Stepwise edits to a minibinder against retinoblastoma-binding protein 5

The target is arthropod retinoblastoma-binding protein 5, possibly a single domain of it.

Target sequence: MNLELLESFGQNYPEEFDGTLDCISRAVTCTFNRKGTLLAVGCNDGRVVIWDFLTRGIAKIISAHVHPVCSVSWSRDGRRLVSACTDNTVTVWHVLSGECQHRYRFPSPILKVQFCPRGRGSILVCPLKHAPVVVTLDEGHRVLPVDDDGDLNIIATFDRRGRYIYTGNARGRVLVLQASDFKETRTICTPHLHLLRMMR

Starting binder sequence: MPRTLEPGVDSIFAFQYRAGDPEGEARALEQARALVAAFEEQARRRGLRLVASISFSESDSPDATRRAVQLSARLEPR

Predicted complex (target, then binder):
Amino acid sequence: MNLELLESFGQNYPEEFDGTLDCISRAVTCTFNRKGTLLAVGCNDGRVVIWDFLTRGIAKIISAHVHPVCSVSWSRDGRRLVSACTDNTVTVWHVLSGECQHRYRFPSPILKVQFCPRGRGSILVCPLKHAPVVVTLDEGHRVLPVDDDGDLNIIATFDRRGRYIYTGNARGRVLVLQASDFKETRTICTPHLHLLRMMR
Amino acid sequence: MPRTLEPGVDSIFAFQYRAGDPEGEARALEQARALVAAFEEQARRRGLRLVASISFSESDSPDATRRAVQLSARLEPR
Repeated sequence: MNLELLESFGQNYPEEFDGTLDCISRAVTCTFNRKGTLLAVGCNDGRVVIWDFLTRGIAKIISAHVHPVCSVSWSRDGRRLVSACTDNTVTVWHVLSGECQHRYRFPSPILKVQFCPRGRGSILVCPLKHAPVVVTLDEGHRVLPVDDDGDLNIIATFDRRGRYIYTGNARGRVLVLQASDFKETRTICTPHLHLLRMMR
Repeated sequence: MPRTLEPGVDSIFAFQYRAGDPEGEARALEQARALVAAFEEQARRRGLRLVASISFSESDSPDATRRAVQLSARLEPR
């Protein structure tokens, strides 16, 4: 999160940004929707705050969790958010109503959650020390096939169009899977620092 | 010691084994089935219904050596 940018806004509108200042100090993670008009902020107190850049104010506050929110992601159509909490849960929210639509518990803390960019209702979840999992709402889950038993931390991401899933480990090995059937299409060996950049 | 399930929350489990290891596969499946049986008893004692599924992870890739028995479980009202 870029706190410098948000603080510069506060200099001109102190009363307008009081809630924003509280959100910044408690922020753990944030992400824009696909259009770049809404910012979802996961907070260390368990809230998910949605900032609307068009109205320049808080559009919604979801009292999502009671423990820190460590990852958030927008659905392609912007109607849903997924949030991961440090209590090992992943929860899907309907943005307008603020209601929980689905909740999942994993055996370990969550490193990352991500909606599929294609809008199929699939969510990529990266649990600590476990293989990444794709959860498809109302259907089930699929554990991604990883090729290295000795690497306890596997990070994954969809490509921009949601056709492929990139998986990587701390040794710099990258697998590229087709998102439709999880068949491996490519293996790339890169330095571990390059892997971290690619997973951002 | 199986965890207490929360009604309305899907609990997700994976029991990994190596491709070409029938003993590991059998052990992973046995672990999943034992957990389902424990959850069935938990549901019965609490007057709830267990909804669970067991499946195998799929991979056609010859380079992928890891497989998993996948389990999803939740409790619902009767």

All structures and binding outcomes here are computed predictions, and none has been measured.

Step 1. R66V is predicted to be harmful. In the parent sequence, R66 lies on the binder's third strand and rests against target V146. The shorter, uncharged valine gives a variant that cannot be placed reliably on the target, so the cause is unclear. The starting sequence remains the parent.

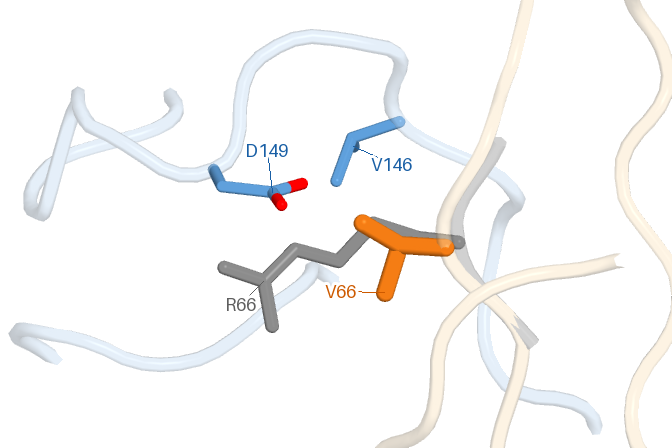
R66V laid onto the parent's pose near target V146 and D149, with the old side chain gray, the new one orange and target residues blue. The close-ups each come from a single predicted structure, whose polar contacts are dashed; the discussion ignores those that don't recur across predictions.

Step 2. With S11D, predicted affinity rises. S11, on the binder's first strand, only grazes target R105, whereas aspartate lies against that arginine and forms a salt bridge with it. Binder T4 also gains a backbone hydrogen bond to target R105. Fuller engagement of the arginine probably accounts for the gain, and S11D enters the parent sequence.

§ Your assignment
Using the records above, copy each line that contains "MPRTLEPGVDSIFAFQYRAGDPEGEARALEQARALVAAFEEQARRRGLRLVASISFSESDSPDATRRAVQLSARLEPR".

§ Output of the exercise
Starting binder sequence: MPRTLEPGVDSIFAFQYRAGDPEGEARALEQARALVAAFEEQARRRGLRLVASISFSESDSPDATRRAVQLSARLEPR
Amino acid sequence: MPRTLEPGVDSIFAFQYRAGDPEGEARALEQARALVAAFEEQARRRGLRLVASISFSESDSPDATRRAVQLSARLEPR
Repeated sequence: MPRTLEPGVDSIFAFQYRAGDPEGEARALEQARALVAAFEEQARRRGLRLVASISFSESDSPDATRRAVQLSARLEPR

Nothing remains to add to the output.